Update: On June 18, 2008, Ahmed Mohamed pleaded guilty to providing material support to terrorists in Federal Court in Tampa, Florida. In accordance with the plea agreement the government agreed to drop all other charges against Mohamed. Mohamed was sentenced to 15 years in prison on December 18, 2008. Youssef Samir Megahed was acquitted on all charges on April 3, 2009. Three days later, Megahed was arrested on immigration charges and put in jail again.  He faces deportation and could lose his permanent resident status if he is found to have violated immigration laws.

Posted: September 14, 2007

Two University of South Florida students have been indicted on charges of transporting explosives across state lines.  One of the students also faces terrorism-related charges.


Ahmed Abdellatif Sherif Mohamed, 24, and Youssef Samir Megahed, 21, were arrested on August 4, 2007, in Goose Creek, South Carolina, on speeding charges.  The Naval Weapons Station Charleston military base, where high-profile terrorism suspects have been detained in recent years, is located about seven miles from where the students were arrested.


Mohamed and Megahed, both Egyptian nationals with student visas, were initially indicted in South Carolina on state charges of possession of an explosive device. The state charges were dropped following the federal indictment charging the men with transporting explosives across state lines. Mohamed also faces terrorism-related charges for allegedly demonstrating how to use the explosives.

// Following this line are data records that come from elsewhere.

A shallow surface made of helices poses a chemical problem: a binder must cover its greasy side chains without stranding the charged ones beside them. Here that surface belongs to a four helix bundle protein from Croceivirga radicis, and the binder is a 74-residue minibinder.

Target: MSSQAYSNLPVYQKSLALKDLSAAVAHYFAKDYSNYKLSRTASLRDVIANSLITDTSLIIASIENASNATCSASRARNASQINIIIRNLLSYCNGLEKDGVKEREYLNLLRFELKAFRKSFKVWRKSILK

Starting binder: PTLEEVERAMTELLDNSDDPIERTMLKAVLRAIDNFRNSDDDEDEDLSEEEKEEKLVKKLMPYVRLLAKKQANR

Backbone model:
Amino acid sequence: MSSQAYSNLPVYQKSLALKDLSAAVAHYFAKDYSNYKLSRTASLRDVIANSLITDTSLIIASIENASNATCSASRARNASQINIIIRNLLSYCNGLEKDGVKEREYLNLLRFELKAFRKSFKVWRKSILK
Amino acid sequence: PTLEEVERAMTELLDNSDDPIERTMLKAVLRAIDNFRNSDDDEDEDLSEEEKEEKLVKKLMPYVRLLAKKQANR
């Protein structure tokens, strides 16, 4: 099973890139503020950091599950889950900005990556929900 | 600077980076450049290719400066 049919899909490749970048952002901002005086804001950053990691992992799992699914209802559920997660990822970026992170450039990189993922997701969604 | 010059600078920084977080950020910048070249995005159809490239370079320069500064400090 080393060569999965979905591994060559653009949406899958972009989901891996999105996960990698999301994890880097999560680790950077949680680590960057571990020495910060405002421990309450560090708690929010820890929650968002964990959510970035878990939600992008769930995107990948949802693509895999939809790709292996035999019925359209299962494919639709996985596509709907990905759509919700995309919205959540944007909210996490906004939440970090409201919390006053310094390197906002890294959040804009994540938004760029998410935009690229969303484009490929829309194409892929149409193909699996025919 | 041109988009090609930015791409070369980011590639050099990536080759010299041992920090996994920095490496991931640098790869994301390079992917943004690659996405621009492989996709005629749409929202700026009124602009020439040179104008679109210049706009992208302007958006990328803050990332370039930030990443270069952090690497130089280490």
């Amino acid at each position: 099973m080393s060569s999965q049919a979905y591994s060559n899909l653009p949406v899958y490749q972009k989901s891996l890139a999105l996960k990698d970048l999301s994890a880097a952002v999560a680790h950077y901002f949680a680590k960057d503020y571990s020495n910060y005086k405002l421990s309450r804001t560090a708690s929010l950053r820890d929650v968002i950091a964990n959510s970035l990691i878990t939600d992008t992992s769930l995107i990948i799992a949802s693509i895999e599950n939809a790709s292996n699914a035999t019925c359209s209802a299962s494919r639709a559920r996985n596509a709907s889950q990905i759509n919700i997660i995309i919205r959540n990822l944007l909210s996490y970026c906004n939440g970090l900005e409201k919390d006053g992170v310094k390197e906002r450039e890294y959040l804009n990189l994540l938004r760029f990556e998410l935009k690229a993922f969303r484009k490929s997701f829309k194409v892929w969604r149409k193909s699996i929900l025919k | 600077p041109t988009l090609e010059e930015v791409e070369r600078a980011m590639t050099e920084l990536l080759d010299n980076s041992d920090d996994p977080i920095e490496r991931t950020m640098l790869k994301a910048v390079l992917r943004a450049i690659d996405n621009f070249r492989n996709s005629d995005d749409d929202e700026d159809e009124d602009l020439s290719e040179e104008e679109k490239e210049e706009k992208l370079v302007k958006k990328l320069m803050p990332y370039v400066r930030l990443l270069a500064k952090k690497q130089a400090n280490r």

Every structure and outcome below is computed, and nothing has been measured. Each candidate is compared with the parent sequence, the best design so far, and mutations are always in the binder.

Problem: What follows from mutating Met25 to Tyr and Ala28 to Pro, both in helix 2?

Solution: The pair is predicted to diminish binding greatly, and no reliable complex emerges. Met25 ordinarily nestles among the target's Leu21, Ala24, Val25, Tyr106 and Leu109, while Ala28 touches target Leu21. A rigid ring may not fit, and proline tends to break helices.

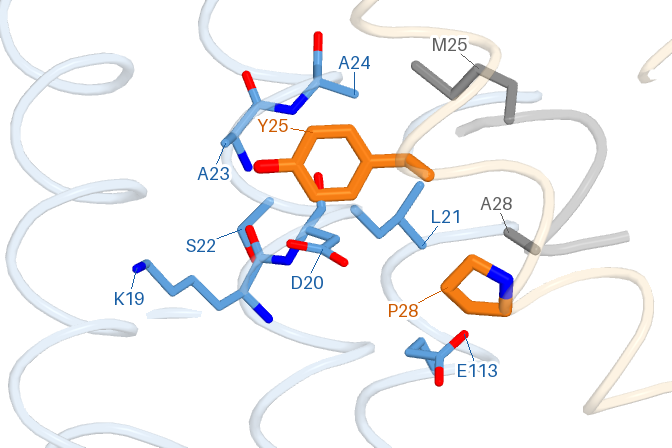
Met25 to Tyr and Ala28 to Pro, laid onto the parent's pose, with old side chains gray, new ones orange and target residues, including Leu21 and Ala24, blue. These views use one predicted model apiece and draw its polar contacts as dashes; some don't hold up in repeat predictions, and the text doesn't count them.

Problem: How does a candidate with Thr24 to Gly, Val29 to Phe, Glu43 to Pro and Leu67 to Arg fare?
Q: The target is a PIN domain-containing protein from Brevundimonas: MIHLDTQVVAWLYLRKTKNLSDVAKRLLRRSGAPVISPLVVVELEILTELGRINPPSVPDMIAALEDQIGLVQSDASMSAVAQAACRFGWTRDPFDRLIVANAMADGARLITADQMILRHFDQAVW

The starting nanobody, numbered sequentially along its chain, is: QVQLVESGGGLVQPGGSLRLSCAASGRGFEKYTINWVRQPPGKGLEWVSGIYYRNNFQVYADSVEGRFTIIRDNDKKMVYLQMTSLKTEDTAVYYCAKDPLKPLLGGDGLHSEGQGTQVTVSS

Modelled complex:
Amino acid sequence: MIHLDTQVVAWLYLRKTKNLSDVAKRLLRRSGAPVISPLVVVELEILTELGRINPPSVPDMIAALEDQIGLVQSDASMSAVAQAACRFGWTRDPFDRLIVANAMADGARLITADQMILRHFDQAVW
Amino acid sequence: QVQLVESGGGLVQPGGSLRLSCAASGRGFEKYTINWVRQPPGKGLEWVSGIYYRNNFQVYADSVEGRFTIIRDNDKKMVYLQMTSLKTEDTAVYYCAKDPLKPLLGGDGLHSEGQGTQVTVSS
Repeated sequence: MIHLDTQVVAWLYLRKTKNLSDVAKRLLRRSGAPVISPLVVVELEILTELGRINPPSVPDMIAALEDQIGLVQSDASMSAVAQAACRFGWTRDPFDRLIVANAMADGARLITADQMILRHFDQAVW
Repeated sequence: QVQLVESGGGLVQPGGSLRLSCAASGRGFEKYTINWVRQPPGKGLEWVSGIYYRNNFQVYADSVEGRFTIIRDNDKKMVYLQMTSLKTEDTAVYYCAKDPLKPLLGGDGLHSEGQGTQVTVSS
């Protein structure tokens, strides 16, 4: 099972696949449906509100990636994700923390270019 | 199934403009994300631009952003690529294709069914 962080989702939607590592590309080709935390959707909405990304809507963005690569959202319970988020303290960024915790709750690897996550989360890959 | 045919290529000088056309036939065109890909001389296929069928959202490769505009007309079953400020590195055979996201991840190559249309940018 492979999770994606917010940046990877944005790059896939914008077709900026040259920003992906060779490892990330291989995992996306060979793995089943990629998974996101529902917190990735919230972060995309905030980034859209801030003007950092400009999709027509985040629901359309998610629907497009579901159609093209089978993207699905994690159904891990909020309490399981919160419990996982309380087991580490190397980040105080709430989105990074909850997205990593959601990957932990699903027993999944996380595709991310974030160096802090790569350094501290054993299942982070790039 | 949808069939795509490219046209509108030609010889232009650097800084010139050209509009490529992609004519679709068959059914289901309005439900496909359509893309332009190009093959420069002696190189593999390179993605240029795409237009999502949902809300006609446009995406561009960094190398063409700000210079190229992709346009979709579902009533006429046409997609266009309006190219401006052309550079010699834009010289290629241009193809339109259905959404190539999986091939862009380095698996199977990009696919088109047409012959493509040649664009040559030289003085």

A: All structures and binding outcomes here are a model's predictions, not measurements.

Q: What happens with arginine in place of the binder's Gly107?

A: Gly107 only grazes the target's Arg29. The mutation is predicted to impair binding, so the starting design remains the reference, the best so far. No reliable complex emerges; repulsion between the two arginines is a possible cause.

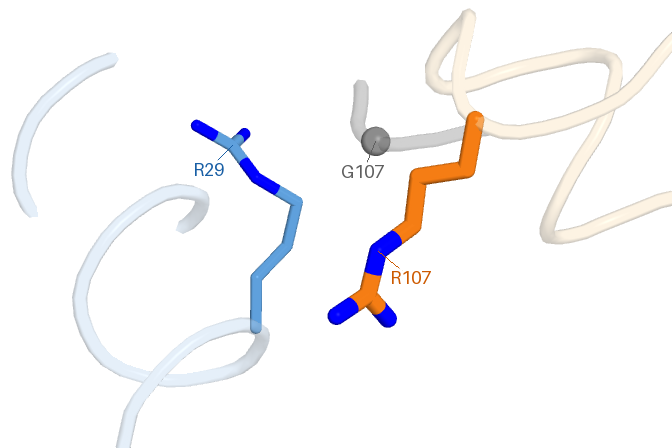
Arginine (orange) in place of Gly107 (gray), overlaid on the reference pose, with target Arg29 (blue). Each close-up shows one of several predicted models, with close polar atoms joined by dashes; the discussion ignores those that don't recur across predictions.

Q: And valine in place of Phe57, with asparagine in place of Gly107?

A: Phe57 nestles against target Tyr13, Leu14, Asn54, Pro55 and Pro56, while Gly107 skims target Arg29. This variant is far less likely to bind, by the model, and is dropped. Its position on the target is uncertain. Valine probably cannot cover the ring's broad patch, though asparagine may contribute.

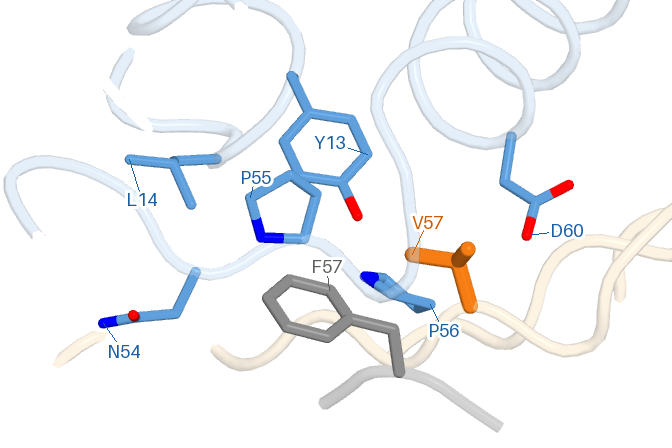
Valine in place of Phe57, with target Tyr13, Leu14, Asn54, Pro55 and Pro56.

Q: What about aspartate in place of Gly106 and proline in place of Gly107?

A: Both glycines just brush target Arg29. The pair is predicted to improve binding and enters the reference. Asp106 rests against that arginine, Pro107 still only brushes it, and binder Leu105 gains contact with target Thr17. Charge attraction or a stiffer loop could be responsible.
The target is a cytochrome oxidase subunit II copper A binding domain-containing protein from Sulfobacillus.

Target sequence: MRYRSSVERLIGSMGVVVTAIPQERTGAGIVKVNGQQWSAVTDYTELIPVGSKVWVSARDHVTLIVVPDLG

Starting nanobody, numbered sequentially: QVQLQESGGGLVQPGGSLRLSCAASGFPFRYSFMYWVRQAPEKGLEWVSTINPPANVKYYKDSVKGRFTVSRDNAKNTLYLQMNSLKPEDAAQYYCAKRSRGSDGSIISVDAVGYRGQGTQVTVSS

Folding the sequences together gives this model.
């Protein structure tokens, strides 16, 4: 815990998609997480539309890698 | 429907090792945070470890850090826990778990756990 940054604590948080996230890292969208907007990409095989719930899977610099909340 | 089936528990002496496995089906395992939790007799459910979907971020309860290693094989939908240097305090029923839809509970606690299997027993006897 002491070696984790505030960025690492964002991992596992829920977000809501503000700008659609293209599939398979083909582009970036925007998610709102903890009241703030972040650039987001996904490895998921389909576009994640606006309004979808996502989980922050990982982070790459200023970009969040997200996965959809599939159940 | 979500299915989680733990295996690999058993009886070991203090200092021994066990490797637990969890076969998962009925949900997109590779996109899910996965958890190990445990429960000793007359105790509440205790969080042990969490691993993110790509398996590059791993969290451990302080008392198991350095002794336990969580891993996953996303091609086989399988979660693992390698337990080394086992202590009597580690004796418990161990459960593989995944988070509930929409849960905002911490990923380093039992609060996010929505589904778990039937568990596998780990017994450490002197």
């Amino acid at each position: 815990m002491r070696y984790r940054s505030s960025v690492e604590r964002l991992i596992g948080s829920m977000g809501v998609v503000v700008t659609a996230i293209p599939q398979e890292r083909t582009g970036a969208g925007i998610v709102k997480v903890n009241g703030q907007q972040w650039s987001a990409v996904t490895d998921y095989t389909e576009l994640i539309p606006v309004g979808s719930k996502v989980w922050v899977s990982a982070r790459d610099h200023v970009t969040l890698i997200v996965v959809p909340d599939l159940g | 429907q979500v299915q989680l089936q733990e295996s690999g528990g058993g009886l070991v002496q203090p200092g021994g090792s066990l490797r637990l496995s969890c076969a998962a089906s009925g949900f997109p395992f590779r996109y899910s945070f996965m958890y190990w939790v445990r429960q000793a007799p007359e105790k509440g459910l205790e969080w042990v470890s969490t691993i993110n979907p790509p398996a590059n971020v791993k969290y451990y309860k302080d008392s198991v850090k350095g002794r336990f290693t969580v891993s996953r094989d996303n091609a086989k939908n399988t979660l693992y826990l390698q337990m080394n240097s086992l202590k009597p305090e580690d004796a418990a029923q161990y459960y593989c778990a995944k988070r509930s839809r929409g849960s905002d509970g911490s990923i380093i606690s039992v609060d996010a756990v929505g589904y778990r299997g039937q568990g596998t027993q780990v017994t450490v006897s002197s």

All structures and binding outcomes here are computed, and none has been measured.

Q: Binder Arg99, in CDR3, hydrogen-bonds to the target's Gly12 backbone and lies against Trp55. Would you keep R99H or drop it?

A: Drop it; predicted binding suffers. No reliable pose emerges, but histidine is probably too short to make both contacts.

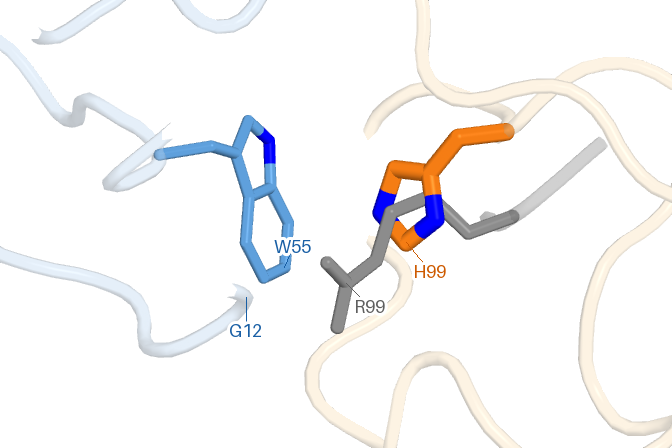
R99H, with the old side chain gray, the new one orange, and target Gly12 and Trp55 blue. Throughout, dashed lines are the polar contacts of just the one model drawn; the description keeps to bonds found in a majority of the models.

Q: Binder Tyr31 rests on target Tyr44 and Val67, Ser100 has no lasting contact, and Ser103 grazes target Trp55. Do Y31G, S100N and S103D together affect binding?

The indictment does not accuse either student of being a terrorist or of connections to any terrorist group.


After police officers pulled over the two men for speeding, they seized an electric drill, a 20 foot safety fuse, bullets, a five-gallon canister of gasoline and three pipe bombs filled with potassium nitrate, Karo syrup and cat litter from the car.  The explosive mixture in the pipe bombs meets the definition of a low-grade explosive, according to authorities.


Also seized from the car was a laptop computer, on which Internet searches on martyrdom, Hamas and Qassam rockets were reportedly made.  It also contained a 12-minute video, that Mohamed reportedly admitted to making, showing how to turn a remote-controlled toy car into a detonator.  In the video, Mohamed says that his reason for making the device is "to save one who wants to be a martyr for another battle."


During a search of Megahed's house, FBI agents found a .22 caliber rifle and two Egyptian passports; both passports had Megahed's picture, but one had a different surname. 


Megahed faces a maximum of ten years in prison if convicted.  Mohamed faces a maximum of thirty years in prison.